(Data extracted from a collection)
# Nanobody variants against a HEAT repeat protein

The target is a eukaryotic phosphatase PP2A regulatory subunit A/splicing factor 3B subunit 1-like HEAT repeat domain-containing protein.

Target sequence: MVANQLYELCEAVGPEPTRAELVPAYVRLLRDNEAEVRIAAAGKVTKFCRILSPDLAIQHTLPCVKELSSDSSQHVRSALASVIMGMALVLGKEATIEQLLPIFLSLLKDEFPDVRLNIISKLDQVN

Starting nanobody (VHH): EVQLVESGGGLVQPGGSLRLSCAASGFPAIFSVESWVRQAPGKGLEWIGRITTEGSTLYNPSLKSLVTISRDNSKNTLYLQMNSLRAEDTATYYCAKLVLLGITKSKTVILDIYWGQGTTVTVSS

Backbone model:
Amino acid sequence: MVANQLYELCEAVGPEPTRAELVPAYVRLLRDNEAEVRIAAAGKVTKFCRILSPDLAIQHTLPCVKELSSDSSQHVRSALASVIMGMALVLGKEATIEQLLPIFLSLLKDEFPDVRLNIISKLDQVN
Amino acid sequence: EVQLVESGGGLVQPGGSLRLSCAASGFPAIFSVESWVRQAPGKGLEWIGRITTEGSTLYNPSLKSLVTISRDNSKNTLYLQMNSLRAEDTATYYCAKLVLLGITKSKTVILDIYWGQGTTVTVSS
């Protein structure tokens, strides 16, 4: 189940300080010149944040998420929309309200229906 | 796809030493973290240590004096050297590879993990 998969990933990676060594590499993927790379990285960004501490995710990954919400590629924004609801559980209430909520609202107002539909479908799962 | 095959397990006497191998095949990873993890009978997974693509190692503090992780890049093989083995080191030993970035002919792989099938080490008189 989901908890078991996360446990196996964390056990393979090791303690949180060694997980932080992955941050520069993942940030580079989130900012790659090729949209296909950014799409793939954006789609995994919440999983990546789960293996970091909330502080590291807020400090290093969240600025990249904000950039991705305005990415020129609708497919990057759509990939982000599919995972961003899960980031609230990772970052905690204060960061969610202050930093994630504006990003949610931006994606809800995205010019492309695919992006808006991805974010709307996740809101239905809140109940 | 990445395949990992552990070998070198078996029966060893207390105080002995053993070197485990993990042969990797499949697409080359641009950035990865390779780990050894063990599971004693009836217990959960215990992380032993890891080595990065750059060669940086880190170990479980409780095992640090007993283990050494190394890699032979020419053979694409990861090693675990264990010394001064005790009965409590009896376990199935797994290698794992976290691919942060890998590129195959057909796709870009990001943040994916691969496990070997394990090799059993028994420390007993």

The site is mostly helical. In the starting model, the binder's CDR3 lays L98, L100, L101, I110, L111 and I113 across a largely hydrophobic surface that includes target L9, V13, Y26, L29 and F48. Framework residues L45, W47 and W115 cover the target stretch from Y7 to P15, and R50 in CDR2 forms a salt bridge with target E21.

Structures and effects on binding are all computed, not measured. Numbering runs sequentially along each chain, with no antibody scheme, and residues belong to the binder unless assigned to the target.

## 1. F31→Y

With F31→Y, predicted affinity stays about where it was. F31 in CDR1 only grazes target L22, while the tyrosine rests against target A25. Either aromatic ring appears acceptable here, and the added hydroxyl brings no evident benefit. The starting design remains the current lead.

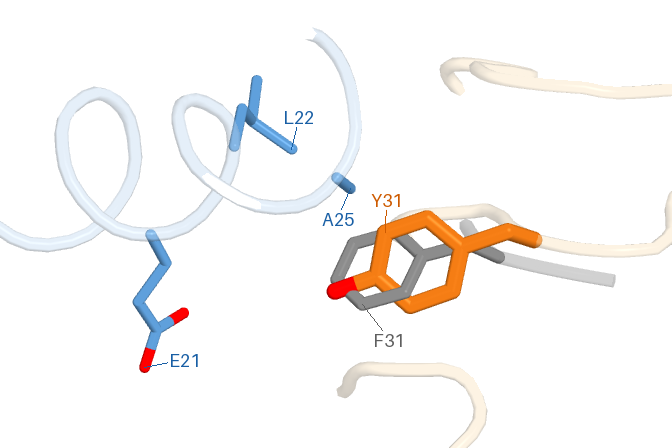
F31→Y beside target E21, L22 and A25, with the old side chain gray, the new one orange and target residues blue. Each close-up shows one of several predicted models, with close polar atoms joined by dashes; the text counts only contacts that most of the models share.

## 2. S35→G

**Activity**
Check each line of the records for "predicted" and copy the ones that contain it.

**Answer section**
With F31→Y, predicted affinity stays about where it was. F31 in CDR1 only grazes target L22, while the tyrosine rests against target A25. Either aromatic ring appears acceptable here, and the added hydroxyl brings no evident benefit. The starting design remains the current lead.
F31→Y beside target E21, L22 and A25, with the old side chain gray, the new one orange and target residues blue. Each close-up shows one of several predicted models, with close polar atoms joined by dashes; the text counts only contacts that most of the models share.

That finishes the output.